The choice should be obvious.
They've done no such thing. The biggest writer and maintainer of Obj-C code is Apple. They're sitting on a huge source base they'll continue developing on. Please link me to where Apple has said Swift is replacing Obj-C. Because they haven't. And they've said the opposite many times. Everything I've read/heard is that Obj-C will continue to be a first class language on iOS and Mac (with Swift and Obj-C both being considered first class languages.) You can have more than one language on a single platform. Shocking, I know.
Not to mention, for such a dead end, Apple's still writing a lot of new Obj-C. The iWatch OS (what runs on the watch itself) is Obj-C. Apple has not shipped a single API on Mac or iOS written in Swift. Not one. So it makes zero sense that Apple would consider Obj-C a dead language, and yet continue to write source they'll have to maintain for years in it. And if you think Apple is going to rewrite the millions of lines of Obj-C in Mac OS X and iOS in Swift, you really don't understand software engineering very well.
Another problem is that Swift is missing basic language features. Obj-C can link to C++ code. Swift? Nope. That alone means Swift can't replace Obj-C code. Everyone has C++ code they need to link to. Apple has C++ they need to link to in their own APIs. So does Adobe. Microsoft. And they'll probably fix it in the future. But you can't even approach suggesting Swift is going to replace Obj-C with a straight face until that is fixed.
Now look, I'm not trying to argue against Swift here. It's a valuable language to use and learn. This isn't a desperate "Obj-C forever!" post. But if you think Obj-C is going anywhere in the next decade or two... It can't. Apple will continue upgrading it, and continue supporting it, or else they're going to end up putting themselves in a corner where they can't even maintain their own software. That's not opinion, that's realism. It's knowing when a tool is right for a problem. And we're nowhere near Swift even being able to entirely replace Obj-C in usage.
Heck, the last Xcode beta even shipped with some upgrades to Obj-C. So I don't even need to argue that point. It's not a question of if Apple will keep advancing Obj-C. They are.
I'm not happy with any language that's available, but that's because I have interests in hard to program stuff.
I have lots and lots of experience with C++, but I wouldn't recommend it, except as a form of torture. Java too, is gets in your way far too often, though it's better than C++.
To me, objects are a way of organizing APIs, so I DO like OO...
What to write it in depends on what features you need. Do you need it to be fast? How fast? Do you need to take advantage of multiple processors?
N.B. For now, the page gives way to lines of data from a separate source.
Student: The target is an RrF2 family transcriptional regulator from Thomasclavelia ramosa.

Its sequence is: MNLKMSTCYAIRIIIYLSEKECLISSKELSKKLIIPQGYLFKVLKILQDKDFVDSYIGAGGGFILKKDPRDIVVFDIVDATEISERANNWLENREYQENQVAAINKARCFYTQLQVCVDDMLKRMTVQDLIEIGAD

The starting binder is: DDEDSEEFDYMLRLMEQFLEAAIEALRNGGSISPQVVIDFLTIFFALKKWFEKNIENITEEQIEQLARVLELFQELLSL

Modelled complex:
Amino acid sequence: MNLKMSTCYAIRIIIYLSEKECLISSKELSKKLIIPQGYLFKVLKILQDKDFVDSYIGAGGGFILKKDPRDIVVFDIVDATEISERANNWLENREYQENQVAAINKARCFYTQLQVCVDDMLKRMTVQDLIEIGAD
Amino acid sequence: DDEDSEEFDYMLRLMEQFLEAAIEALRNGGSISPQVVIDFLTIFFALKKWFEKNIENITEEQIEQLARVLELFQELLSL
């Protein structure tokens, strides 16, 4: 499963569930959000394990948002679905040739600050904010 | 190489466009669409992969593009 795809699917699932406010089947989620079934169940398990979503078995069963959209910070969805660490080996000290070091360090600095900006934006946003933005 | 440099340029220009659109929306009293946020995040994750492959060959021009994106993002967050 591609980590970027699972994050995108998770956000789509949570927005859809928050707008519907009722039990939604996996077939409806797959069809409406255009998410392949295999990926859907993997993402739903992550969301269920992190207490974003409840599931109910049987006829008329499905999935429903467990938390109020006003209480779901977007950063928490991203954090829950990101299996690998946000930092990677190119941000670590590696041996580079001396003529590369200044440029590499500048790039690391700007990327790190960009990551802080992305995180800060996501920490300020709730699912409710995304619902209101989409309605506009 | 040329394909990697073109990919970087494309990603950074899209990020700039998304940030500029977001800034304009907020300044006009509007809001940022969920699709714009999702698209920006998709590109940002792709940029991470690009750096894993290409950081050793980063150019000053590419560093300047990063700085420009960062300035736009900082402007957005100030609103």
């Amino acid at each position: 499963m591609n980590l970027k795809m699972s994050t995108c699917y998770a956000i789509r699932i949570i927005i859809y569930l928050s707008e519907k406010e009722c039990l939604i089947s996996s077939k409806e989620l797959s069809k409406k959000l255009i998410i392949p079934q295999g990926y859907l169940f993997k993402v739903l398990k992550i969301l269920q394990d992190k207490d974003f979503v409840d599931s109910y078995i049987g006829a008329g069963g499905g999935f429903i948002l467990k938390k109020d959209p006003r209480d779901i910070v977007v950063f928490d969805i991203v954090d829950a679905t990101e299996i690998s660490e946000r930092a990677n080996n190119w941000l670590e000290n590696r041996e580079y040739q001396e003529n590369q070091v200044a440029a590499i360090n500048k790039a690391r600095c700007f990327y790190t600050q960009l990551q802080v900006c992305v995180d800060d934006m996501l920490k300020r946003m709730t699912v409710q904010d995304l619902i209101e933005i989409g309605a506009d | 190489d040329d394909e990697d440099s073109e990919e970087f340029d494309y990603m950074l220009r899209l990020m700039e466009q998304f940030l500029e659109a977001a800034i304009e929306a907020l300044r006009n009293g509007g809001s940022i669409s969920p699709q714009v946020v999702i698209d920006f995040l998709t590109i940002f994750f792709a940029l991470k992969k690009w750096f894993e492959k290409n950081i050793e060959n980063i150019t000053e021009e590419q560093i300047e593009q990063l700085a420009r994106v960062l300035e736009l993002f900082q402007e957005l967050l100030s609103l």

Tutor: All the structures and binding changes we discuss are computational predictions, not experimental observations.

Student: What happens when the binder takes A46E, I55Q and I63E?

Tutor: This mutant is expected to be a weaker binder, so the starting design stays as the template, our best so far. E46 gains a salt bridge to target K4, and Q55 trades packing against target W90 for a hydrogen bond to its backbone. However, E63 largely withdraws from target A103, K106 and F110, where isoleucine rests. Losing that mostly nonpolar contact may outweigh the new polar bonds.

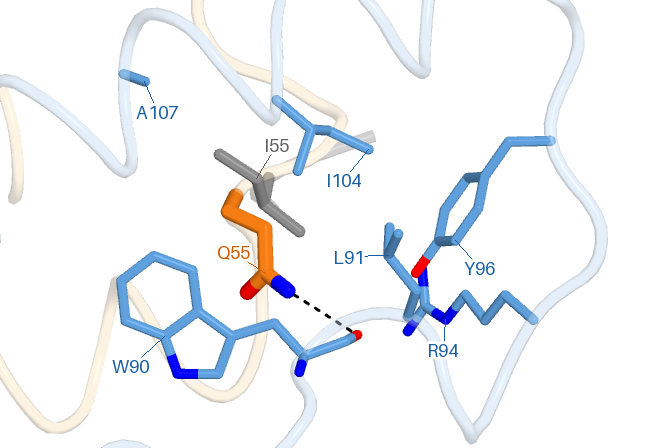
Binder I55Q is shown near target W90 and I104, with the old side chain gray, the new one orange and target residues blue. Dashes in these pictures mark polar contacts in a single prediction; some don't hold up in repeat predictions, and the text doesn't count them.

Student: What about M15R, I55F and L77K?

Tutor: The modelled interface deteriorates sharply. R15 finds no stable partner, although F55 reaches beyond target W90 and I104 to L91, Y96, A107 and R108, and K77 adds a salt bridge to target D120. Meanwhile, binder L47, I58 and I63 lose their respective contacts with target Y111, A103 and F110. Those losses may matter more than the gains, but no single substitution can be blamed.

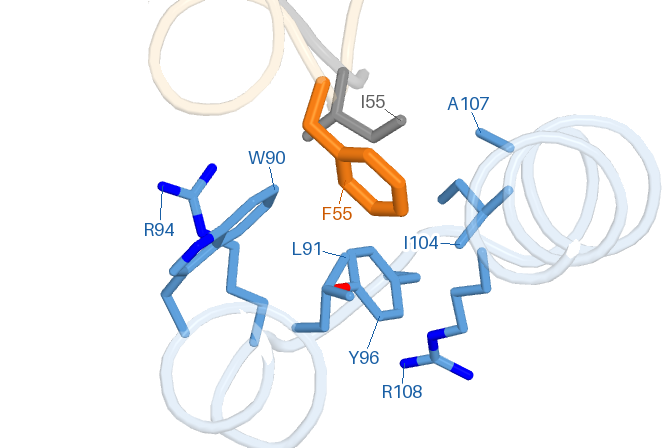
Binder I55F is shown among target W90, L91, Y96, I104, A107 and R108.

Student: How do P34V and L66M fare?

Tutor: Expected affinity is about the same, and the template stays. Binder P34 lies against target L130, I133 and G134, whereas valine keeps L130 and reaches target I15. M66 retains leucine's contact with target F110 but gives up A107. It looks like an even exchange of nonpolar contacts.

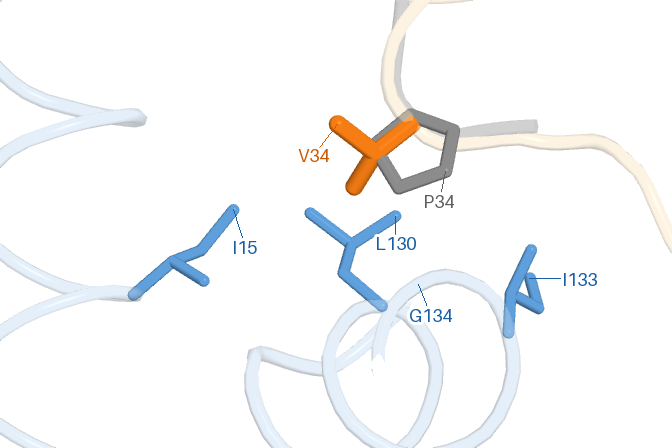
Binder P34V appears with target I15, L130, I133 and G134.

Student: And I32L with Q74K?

Do you need to share data between them?
Is programmer time more important than running speed?
Is reliability more important than programming time?
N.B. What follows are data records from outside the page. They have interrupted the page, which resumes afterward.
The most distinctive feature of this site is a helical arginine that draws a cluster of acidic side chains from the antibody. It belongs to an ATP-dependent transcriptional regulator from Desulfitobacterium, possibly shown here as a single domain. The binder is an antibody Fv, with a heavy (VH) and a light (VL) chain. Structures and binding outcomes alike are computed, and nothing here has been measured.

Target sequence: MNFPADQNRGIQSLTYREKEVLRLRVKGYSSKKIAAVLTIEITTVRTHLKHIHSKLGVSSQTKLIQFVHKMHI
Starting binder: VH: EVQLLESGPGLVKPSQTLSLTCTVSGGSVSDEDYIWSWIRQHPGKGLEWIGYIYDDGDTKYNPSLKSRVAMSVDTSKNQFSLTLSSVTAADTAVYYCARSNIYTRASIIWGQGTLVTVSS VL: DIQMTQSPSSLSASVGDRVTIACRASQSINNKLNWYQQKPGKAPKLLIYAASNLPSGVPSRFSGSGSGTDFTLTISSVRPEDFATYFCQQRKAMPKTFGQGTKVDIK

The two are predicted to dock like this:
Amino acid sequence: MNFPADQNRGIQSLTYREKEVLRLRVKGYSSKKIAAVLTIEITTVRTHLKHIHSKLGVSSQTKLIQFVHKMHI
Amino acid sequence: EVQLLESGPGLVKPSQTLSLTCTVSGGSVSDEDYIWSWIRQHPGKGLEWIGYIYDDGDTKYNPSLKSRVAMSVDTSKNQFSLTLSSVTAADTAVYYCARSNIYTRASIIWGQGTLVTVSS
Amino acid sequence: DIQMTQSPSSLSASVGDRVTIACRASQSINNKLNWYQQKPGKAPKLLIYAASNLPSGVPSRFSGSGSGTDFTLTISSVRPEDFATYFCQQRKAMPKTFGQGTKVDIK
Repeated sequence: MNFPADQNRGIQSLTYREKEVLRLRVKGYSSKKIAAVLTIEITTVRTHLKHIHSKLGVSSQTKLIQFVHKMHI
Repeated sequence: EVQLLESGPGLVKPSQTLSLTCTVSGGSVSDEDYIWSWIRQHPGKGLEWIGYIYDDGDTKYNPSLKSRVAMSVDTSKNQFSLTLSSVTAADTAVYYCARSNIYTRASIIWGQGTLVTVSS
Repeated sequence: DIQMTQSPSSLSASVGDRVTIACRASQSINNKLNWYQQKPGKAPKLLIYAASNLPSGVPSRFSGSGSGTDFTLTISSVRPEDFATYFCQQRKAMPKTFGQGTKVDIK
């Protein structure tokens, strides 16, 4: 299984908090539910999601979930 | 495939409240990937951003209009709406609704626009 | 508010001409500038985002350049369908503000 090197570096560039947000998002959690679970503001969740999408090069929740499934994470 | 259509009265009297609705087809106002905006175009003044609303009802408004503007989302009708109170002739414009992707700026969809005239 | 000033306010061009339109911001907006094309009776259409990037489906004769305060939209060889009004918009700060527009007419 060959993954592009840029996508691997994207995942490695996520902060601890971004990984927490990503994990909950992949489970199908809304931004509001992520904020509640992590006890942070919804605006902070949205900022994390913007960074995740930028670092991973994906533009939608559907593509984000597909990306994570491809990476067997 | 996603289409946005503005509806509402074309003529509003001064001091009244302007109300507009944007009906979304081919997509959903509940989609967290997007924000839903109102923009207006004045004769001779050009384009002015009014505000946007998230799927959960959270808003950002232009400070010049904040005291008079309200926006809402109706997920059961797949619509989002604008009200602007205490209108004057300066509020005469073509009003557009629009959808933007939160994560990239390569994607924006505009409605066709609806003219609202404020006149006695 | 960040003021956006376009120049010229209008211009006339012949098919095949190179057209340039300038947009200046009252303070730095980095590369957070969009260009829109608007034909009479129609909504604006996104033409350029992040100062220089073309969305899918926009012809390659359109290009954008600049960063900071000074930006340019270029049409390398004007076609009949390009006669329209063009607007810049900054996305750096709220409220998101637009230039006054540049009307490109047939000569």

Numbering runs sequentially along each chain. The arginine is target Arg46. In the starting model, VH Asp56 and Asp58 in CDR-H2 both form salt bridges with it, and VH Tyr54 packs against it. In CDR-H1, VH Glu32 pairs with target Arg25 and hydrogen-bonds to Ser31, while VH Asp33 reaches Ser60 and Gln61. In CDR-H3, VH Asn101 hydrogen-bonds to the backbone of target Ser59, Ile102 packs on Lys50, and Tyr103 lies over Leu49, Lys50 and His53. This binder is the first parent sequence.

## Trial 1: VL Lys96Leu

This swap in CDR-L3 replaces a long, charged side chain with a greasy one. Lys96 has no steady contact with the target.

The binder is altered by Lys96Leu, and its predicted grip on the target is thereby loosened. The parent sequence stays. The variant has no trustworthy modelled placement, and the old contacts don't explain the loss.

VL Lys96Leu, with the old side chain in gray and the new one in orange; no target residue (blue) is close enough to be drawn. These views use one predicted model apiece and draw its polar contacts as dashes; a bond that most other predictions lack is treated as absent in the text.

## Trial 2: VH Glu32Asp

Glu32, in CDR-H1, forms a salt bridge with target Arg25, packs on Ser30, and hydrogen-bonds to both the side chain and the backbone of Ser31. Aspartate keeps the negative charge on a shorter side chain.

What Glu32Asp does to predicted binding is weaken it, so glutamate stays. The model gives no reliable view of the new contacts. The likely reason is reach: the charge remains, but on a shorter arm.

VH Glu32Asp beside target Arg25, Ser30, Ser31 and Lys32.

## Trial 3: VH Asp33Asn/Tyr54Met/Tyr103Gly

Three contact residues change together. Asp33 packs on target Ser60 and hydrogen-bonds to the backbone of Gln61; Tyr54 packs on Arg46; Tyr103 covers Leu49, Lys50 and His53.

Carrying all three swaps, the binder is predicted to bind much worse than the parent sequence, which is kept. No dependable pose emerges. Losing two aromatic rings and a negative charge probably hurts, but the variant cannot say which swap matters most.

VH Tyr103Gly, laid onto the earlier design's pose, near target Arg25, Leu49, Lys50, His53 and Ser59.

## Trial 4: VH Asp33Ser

One system I'm enjoying these days, though it's far from perfect is Lua, through the amazingly good trace compiler/jit Luajit.
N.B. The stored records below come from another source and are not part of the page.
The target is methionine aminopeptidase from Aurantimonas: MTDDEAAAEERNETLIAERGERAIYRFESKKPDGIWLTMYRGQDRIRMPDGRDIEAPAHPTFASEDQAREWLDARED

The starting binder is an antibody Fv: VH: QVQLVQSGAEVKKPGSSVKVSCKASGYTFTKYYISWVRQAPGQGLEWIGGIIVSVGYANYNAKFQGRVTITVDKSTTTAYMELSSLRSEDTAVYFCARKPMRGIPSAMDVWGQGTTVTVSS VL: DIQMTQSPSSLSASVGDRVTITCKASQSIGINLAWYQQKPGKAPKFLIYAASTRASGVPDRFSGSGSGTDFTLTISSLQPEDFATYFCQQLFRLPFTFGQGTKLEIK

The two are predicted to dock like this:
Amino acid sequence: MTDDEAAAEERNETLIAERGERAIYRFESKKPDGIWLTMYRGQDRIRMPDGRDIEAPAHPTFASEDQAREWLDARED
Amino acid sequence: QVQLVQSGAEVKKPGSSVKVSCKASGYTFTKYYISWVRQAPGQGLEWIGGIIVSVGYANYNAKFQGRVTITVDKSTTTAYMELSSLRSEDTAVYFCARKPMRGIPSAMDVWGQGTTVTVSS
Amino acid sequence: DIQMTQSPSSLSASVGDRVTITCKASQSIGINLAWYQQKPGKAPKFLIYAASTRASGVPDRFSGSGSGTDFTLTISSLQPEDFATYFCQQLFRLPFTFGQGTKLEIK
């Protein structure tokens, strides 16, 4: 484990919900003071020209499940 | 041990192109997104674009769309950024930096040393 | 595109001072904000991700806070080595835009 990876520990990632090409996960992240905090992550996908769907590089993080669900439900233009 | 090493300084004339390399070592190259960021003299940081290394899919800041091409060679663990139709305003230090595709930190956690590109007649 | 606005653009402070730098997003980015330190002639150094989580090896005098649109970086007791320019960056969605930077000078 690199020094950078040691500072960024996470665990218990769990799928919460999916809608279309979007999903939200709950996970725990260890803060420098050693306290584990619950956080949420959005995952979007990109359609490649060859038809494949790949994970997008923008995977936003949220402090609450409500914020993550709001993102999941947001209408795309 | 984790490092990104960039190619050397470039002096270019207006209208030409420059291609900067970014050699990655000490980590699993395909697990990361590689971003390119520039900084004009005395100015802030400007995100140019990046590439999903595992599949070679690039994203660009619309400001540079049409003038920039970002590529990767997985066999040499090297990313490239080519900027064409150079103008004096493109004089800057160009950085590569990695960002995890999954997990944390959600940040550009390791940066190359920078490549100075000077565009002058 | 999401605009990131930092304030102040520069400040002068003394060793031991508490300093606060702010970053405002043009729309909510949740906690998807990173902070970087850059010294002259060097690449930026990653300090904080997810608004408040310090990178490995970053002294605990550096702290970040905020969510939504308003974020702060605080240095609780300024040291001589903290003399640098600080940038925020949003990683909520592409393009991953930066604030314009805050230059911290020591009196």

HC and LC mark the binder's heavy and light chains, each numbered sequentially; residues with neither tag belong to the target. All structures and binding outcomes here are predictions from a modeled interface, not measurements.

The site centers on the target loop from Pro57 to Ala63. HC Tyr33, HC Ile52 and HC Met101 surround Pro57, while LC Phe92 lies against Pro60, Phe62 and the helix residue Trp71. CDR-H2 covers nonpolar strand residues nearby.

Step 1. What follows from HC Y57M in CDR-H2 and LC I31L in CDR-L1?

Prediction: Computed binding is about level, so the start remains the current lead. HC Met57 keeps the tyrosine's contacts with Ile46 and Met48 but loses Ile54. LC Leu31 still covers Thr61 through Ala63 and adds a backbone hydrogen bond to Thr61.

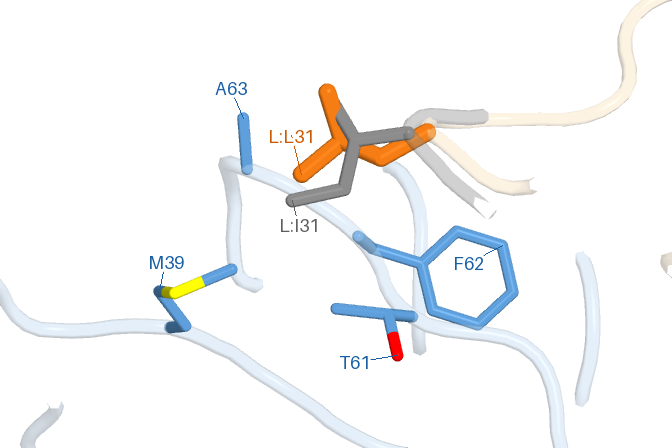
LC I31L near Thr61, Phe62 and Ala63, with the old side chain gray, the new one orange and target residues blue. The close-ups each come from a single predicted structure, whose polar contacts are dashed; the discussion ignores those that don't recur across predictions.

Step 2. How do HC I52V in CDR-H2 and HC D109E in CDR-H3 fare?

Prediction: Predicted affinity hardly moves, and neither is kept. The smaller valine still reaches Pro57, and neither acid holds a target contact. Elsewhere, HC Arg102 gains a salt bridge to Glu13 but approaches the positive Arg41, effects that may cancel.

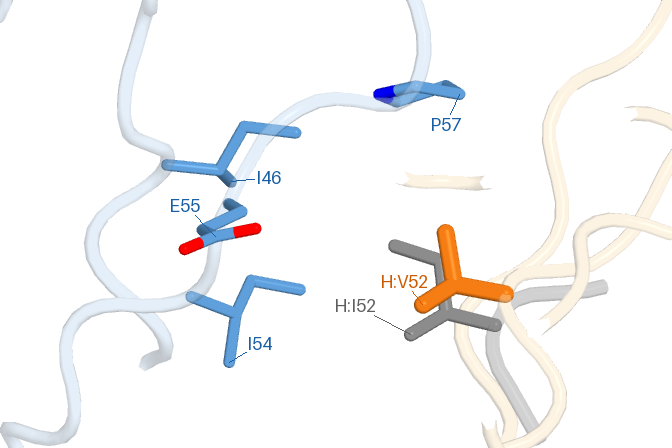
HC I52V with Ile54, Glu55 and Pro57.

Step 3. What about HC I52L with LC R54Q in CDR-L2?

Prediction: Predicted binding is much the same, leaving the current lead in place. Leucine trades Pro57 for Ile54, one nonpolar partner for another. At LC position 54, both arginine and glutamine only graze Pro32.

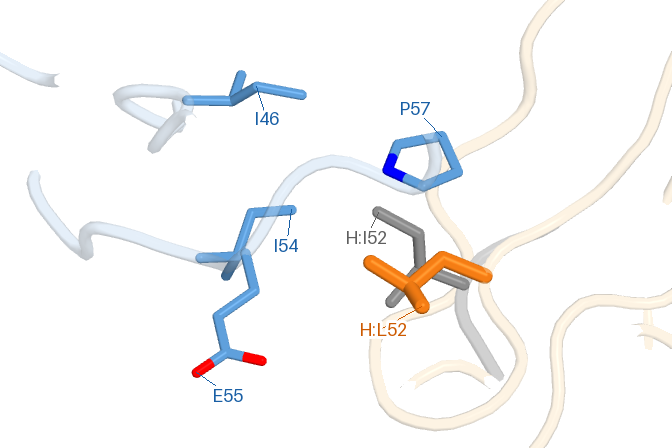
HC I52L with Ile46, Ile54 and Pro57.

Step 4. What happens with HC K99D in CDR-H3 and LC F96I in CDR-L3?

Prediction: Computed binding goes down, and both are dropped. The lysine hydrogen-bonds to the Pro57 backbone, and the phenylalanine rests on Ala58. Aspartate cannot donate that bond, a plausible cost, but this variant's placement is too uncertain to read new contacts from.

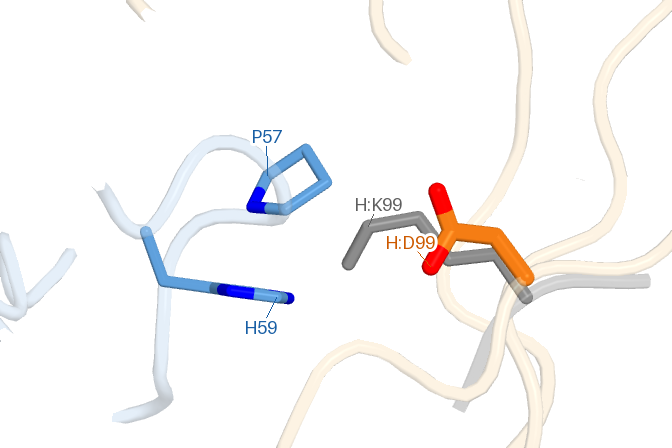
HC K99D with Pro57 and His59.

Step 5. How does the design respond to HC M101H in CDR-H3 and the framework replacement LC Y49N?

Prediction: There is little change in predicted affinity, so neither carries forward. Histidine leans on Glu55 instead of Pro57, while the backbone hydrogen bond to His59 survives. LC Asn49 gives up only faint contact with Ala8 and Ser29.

It is every inefficient in terms of memory. It doesn't support multiple threads. It doesn't even have standard object system, though it's not hard to implement a prototype based one in it... But it's kind of like programming in Self or Ruby with the complexity knob turned all the way down.
It also has the advantage of running on everything. There's even an ARM version of the JIT.
If you don't need the speed, Python doesn't look too bad and has lots of libraries.
If you need something that can be data-center-sized then find a .net language or java... There's a lot of choices under .net and it probably scales the best. Depending on what I was trying to do, I might use F# or ClojureCLR or IronPython...
The best OO language that time forgot is Dylan. I'm disappointed that Apple never really finished developing it.
I have been mulling similar question for myself for some time. i.e. where should I spend my limited hobby time: learning Obj-C or C++?
In the last few months Rust has caught my attention. Even then it's not yet at verstion 1 (at time of writing its at alpha-1), I really like the concept and what they are try to achieve with the language.
My comment will probably be burried, but if you do read it, spend a few minutes wondering around their web site. For exmaple their 30 minute introduction to Rust.